There are many parts of the Social Security program that can be tweaked like raising the FICA rate, which has been at 6.2 for decades. There are other aspects that can be changed as well.

MARY BETH FRANKLIN

While Social Security benefits are progressive in that long- term low-income workers receive a larger percentage of their pre-retirement earnings, it's a smaller dollar amount compared to high income workers who only might get 25% of their pre- retirement earnings rather than 40% of a lower income worker’s earnings. The tax itself is regressive. In other words, it affects lower income people harder because it goes on that first dollar of earnings up to the cap where now, very high- income workers stop paying that FICA tax, at least the Social Security portion once they get to the current taxable wage base. There's an argument that maybe by raising the earning subject to the tax is a fairer way of doing it rather than raising the actual tax rate that would apply to everybody.

All these proposals are very controversial. That's the hard part. Some people think we should tweak the way the inflation index is applied. Some economists say the current COLA is too generous and we should use the chain-weighted CPI. Then there are advocates for retirees who say the current COLA is inadequate, it should be more generous. There's a lot of talk of increasing benefits for certain populations, like people who stay home to be caregivers.
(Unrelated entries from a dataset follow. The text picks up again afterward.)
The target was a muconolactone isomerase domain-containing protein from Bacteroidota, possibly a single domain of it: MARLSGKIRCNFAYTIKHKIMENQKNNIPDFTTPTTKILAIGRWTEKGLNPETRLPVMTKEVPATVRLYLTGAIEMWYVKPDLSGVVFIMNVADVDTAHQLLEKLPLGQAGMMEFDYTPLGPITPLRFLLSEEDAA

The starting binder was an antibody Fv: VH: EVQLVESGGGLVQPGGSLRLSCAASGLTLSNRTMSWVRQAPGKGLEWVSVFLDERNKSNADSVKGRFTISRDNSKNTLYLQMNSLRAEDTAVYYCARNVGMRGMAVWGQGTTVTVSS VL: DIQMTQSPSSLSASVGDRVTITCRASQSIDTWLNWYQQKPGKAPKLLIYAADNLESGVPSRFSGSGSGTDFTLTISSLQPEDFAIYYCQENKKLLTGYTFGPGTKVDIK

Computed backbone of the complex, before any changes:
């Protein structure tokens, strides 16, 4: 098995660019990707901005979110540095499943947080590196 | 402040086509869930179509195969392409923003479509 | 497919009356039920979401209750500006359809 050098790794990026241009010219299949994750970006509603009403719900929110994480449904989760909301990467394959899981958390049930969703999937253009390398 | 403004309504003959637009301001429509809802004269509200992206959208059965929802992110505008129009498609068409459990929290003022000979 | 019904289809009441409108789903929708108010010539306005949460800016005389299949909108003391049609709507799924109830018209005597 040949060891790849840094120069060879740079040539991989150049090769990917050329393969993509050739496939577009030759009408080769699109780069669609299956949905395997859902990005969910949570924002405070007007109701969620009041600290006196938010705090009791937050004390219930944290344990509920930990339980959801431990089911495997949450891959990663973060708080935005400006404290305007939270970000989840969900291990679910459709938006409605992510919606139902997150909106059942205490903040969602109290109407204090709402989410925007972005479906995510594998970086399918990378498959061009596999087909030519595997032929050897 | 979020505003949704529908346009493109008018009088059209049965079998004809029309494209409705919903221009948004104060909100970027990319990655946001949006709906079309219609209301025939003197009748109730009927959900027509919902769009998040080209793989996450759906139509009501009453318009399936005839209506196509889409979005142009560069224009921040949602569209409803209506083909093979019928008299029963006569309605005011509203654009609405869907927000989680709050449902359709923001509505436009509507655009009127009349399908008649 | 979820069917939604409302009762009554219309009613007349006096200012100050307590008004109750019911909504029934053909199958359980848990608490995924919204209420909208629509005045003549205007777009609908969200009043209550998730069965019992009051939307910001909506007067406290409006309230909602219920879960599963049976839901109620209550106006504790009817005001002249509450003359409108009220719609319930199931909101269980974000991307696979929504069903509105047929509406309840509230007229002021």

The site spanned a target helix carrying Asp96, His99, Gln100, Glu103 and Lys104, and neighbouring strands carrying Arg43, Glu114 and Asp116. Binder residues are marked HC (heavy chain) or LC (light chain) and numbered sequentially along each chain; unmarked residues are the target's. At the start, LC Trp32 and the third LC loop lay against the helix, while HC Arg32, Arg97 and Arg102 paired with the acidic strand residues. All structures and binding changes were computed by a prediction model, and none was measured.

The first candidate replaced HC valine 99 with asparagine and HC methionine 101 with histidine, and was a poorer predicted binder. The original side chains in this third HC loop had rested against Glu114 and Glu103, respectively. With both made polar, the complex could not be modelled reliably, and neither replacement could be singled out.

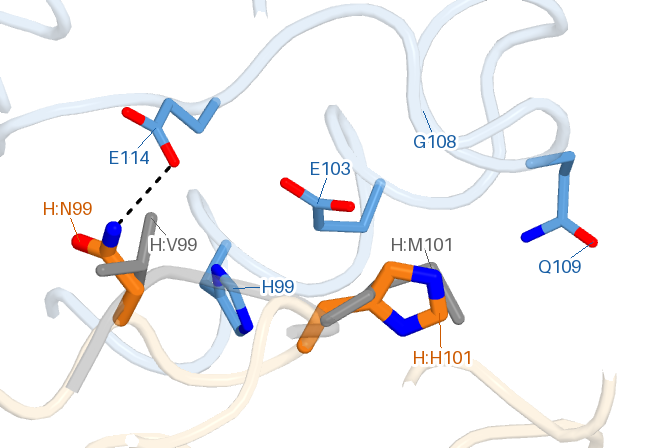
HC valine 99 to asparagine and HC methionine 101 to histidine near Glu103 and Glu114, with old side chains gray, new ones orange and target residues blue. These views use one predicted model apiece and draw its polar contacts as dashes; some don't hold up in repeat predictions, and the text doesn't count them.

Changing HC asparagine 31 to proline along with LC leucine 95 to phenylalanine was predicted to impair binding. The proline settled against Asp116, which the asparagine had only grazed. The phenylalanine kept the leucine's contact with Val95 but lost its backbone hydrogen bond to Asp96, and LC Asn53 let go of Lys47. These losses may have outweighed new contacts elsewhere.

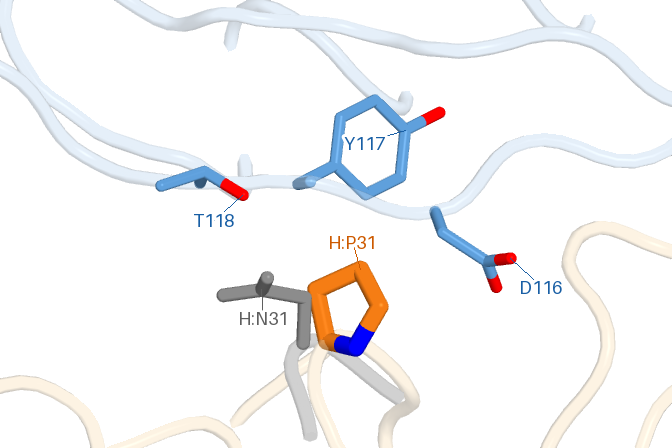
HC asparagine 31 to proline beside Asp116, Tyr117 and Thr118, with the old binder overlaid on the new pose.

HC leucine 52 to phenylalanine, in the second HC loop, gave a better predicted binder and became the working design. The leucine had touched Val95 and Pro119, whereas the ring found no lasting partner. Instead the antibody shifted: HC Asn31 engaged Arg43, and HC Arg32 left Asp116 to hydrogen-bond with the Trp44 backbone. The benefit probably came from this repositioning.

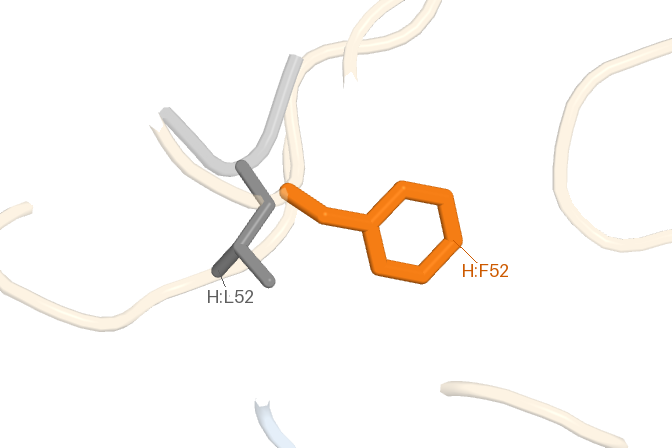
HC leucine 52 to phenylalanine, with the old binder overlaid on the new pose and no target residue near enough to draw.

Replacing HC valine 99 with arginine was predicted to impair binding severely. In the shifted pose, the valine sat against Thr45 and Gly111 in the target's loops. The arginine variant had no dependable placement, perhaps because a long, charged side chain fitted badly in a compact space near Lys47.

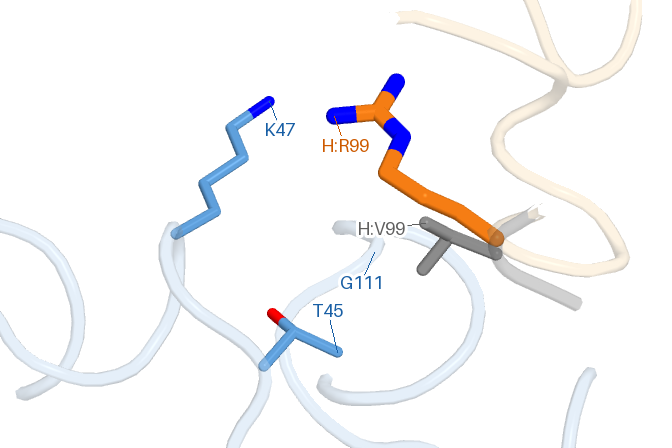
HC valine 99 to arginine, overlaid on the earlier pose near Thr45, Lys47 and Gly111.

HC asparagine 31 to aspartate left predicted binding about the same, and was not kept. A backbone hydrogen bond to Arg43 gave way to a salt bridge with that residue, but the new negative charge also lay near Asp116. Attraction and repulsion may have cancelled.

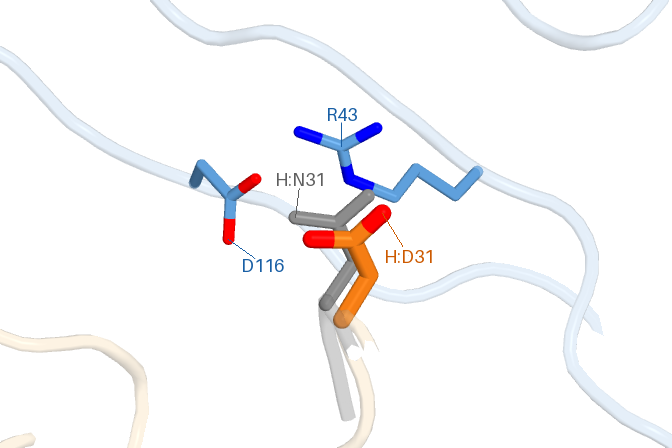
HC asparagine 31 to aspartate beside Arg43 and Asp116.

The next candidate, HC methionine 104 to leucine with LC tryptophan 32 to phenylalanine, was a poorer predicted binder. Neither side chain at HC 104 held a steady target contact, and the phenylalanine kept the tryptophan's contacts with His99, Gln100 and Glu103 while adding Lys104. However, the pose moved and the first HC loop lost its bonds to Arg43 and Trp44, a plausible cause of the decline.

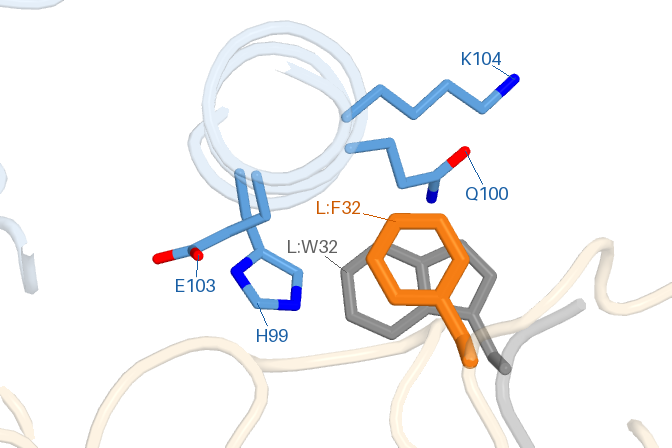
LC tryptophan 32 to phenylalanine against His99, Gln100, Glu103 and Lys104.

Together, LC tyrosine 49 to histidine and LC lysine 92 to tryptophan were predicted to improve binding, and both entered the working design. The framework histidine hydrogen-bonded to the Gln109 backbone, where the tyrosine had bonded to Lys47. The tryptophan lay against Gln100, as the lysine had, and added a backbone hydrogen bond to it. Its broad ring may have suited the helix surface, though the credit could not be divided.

They should be getting some Social Security credit, or there should be a bigger minimum benefit for people who are basically living in poverty. There's a lot of push to figure out how to make Social Security more generous for people who are reliant on it. At the other end people say the tax burden for the workers can be enormous, so we have to be sure there is something for future generations as well.

MARTHA SHEDDEN

Based on what you have experienced and what you know, what do you think are the top two or three most important takeaways for individuals who are approaching retirement, doing retirement planning, and about to claim their Social Security?

MARY BETH FRANKLIN

For so many Americans, particularly in this era of disappearing pensions, Social Security may be the only form of guaranteed income they will receive every month for the rest of their lives no matter how long they live. Unlike private pensions, Social Security is adjusted for inflation almost every year. If there's measurable inflation, then Social Security benefits go up. That alone is a critical benefit. It was never meant to be the sole source of your retirement income, however. It's a piece of the retirement income puzzle. It's important for people to look at their other sources of income and see if they can afford to rely on them. For example, tapping your IRA or your 401(k) earlier so you can afford to delay Social Security and benefit from those 8% per year in delayed retirement credits between your full retirement age and age 70.
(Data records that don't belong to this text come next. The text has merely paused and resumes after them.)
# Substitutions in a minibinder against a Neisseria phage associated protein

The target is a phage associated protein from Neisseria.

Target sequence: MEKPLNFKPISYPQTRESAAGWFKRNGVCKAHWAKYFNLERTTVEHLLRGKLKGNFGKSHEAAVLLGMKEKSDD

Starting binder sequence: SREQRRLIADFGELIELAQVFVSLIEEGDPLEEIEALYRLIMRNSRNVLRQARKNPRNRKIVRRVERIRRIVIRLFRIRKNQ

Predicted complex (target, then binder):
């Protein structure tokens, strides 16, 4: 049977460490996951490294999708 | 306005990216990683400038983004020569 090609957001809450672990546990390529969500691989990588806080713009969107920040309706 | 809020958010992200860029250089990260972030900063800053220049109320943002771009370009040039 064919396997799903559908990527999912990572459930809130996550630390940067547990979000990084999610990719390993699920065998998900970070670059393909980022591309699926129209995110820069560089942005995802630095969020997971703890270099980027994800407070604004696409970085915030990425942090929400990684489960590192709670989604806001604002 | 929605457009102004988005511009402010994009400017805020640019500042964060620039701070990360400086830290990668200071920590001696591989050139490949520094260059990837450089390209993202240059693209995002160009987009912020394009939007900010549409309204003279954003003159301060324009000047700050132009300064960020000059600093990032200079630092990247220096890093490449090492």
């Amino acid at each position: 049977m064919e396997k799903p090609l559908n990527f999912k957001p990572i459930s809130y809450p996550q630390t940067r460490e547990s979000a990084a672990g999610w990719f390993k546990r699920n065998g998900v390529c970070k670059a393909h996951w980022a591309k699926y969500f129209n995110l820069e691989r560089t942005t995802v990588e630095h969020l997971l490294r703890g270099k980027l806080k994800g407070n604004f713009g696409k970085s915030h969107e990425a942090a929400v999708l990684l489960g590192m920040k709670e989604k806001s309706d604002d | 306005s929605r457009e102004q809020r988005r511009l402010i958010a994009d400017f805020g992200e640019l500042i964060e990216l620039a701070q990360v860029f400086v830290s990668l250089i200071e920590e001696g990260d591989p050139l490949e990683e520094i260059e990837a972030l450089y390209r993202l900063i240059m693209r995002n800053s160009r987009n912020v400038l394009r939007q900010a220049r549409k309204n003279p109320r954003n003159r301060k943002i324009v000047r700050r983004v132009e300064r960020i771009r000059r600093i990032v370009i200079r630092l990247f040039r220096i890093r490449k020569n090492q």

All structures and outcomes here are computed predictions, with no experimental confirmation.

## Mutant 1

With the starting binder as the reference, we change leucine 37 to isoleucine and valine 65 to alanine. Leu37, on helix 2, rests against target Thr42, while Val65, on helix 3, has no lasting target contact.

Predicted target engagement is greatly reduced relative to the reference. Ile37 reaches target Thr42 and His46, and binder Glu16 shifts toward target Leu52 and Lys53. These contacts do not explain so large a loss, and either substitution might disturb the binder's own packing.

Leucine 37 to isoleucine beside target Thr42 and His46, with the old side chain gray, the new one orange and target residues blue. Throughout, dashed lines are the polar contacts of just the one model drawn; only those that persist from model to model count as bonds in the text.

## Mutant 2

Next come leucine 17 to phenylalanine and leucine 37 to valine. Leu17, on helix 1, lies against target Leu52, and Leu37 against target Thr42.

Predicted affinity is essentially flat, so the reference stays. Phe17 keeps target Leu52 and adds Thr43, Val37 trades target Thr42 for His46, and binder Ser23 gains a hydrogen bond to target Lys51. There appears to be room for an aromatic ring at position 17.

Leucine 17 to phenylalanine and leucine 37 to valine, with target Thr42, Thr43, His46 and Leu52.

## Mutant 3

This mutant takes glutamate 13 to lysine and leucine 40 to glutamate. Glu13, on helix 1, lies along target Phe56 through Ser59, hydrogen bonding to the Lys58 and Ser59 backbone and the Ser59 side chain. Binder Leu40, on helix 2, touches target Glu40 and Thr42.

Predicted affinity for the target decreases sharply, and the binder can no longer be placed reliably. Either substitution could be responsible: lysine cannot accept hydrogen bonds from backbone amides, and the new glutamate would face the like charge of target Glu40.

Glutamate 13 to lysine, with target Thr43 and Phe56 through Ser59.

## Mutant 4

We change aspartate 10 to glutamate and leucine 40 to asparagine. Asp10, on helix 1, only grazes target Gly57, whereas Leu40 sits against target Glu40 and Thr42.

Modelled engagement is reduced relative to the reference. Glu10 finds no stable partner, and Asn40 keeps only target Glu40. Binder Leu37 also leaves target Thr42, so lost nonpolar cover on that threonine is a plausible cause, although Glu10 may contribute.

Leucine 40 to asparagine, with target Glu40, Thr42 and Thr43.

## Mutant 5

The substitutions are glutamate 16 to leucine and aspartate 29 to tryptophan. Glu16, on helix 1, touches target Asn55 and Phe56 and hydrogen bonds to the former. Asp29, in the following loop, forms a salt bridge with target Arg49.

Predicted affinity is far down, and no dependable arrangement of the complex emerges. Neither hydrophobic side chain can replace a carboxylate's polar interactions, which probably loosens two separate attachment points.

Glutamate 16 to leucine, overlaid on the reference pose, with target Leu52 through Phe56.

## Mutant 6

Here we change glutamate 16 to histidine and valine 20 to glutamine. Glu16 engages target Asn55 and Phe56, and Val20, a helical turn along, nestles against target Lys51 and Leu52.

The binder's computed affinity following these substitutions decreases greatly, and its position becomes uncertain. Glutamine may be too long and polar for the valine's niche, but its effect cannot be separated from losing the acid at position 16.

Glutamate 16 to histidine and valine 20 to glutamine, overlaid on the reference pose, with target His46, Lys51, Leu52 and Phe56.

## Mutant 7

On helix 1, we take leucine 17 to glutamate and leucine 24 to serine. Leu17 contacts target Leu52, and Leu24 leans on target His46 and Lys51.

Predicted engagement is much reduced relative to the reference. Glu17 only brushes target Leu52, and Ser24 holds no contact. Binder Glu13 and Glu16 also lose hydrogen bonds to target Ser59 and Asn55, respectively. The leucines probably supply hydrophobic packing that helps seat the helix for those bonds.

That's critical because we have been living in a virtually zero interest rate environment for more than a decade. Even though there's talk of interest rates generally increasing in the future, there's no place else you can get 8% a year guaranteed in a "risk free investment." For those people who are worried Social Security is going broke and want their benefit as soon as they hit 62, I tell them it doesn’t make sense to claim a reduced benefit early out of fear.
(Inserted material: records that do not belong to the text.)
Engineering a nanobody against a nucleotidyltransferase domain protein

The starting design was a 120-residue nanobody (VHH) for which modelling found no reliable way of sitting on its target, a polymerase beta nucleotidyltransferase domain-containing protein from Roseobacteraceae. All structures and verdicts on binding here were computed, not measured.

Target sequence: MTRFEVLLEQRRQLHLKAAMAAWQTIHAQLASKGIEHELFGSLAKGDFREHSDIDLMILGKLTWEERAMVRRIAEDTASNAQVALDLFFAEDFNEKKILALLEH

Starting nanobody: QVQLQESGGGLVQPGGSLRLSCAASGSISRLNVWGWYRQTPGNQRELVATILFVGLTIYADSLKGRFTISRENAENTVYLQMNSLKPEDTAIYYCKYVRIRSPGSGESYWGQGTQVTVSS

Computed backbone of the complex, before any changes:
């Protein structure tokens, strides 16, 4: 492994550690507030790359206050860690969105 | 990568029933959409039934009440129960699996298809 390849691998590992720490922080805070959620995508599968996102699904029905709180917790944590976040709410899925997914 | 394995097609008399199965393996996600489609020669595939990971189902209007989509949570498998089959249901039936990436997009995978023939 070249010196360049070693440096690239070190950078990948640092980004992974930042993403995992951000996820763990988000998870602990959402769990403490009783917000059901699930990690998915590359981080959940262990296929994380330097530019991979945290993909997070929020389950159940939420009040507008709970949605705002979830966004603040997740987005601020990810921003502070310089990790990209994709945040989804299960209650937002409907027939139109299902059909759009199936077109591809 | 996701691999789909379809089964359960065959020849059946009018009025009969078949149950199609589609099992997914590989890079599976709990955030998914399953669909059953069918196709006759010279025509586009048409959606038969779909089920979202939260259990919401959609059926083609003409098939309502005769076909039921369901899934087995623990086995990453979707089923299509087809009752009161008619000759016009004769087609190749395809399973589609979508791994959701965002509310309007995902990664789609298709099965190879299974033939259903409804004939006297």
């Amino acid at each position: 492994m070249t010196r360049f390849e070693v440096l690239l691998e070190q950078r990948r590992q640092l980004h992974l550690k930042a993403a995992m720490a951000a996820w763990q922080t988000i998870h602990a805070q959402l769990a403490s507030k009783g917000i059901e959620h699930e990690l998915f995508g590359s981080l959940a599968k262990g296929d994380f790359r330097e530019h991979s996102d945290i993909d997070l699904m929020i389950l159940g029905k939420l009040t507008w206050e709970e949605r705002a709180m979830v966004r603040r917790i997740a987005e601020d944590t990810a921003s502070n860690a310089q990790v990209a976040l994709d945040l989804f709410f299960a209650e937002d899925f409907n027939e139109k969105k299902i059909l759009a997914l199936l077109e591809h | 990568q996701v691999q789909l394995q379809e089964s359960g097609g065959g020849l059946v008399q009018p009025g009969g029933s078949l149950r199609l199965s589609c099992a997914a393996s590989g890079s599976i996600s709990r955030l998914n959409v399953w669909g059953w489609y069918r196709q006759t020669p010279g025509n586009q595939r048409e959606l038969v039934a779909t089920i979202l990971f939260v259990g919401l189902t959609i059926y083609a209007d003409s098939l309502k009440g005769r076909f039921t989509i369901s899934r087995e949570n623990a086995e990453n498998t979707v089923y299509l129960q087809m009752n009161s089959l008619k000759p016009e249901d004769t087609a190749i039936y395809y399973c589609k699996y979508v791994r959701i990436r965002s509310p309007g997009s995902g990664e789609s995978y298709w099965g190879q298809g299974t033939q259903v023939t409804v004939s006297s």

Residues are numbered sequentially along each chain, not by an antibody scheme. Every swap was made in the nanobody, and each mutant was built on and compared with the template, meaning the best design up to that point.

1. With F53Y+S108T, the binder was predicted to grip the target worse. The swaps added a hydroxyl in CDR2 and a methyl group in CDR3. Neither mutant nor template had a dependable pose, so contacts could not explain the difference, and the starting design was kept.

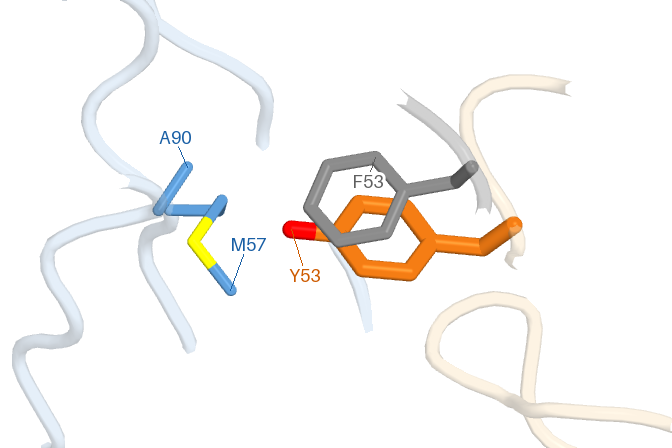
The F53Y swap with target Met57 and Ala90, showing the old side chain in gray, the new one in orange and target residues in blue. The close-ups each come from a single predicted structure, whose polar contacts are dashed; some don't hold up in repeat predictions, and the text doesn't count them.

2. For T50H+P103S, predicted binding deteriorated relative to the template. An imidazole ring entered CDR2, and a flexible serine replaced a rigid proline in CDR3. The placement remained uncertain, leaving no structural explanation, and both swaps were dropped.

It's like selling your stock portfolio when the market takes a dip. All you guaranteed is a locked-in loss. You need to have a good reason to claim early, like poor health or losing your job. Being scared it might not be there is not a good reason to claim Social Security. Instead, look at how to maximize your benefits because the historical precedent is that Congress seldom changes benefits for existing or near retirees. They tend to give it a long runway for future retirees who are decades away from claiming benefits.

MARTHA SHEDDEN

You’ve shared a lot of valuable information. Thank you!